ABOUT THIS TASK:
What is needed is each line of the data below that holds the string "acid".

INFORMATION SHOWN Block Start

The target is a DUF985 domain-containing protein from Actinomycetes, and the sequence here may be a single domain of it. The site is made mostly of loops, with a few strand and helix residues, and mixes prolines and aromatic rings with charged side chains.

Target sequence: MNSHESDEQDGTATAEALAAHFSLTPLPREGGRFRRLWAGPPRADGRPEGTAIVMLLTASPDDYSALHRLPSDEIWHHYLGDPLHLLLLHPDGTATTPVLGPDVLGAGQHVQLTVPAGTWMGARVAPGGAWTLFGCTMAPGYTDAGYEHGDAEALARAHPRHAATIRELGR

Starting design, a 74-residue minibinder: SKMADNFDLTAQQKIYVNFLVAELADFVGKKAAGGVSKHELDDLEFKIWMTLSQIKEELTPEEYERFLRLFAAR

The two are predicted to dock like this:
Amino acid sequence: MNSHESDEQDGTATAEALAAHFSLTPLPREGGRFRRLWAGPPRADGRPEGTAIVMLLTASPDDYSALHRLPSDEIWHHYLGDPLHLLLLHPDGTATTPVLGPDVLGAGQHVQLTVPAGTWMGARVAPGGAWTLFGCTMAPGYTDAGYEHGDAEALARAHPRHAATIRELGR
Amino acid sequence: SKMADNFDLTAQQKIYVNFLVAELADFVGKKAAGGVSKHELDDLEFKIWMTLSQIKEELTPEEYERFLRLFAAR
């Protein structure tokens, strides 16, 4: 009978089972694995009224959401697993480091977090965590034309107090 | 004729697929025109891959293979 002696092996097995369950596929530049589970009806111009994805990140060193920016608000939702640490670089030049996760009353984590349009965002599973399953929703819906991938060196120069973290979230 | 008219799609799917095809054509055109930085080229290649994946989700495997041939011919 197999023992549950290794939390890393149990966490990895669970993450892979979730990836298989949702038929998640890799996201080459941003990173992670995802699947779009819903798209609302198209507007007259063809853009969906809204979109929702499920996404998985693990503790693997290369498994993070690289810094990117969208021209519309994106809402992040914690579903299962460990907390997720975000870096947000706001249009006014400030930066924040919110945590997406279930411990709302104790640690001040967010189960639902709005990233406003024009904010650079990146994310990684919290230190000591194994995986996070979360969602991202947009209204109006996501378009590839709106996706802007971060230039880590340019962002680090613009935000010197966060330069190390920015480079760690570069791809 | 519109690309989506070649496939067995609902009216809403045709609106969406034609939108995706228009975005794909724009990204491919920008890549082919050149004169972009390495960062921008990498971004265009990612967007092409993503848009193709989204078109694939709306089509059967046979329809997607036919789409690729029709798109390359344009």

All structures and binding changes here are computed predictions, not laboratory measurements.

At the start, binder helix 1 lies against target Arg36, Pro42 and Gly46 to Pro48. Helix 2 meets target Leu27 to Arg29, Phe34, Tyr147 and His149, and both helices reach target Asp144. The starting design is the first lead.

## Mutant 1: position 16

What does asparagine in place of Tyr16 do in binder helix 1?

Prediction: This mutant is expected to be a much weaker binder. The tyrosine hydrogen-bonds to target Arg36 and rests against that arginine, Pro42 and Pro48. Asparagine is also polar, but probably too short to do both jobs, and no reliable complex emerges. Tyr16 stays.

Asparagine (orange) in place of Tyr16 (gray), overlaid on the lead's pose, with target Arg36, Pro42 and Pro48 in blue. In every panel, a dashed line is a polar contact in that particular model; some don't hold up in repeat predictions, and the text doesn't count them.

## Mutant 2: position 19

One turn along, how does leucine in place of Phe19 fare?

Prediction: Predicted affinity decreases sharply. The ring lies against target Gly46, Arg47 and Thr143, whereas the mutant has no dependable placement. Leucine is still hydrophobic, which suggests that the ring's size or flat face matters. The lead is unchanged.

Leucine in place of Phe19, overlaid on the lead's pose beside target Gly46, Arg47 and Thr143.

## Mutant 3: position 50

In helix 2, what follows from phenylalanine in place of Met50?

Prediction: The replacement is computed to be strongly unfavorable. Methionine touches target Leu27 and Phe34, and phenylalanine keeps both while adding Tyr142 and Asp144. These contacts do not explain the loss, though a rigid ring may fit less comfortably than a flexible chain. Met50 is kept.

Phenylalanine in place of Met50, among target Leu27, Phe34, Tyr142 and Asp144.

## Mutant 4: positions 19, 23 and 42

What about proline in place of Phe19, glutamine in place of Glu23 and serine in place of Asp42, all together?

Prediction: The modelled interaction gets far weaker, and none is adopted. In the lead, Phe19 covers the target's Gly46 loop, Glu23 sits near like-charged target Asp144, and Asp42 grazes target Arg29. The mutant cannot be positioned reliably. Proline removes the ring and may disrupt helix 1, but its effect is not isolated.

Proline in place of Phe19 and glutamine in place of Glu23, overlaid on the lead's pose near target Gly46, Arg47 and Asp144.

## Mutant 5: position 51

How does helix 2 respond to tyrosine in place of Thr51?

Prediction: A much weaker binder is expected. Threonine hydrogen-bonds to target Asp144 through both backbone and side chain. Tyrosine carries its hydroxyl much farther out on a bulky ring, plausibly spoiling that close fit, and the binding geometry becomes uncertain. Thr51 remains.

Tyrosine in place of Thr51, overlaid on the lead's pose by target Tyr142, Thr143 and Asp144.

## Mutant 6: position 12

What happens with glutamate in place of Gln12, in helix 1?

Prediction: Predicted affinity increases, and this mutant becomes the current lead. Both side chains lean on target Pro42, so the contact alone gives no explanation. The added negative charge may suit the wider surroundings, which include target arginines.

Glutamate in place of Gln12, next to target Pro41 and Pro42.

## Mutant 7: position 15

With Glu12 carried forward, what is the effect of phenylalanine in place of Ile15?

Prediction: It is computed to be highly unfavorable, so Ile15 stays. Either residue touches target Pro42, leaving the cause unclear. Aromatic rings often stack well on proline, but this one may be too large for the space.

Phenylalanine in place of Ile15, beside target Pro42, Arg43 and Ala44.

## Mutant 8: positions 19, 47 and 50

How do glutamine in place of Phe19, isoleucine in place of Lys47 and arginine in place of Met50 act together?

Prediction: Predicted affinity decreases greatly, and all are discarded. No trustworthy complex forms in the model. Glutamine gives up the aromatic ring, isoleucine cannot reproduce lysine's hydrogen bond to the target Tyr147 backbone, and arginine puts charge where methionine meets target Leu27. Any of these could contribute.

INFORMATION SHOWN Block End

SOLUTION:
Amino acid sequence: MNSHESDEQDGTATAEALAAHFSLTPLPREGGRFRRLWAGPPRADGRPEGTAIVMLLTASPDDYSALHRLPSDEIWHHYLGDPLHLLLLHPDGTATTPVLGPDVLGAGQHVQLTVPAGTWMGARVAPGGAWTLFGCTMAPGYTDAGYEHGDAEALARAHPRHAATIRELGR
Amino acid sequence: SKMADNFDLTAQQKIYVNFLVAELADFVGKKAAGGVSKHELDDLEFKIWMTLSQIKEELTPEEYERFLRLFAAR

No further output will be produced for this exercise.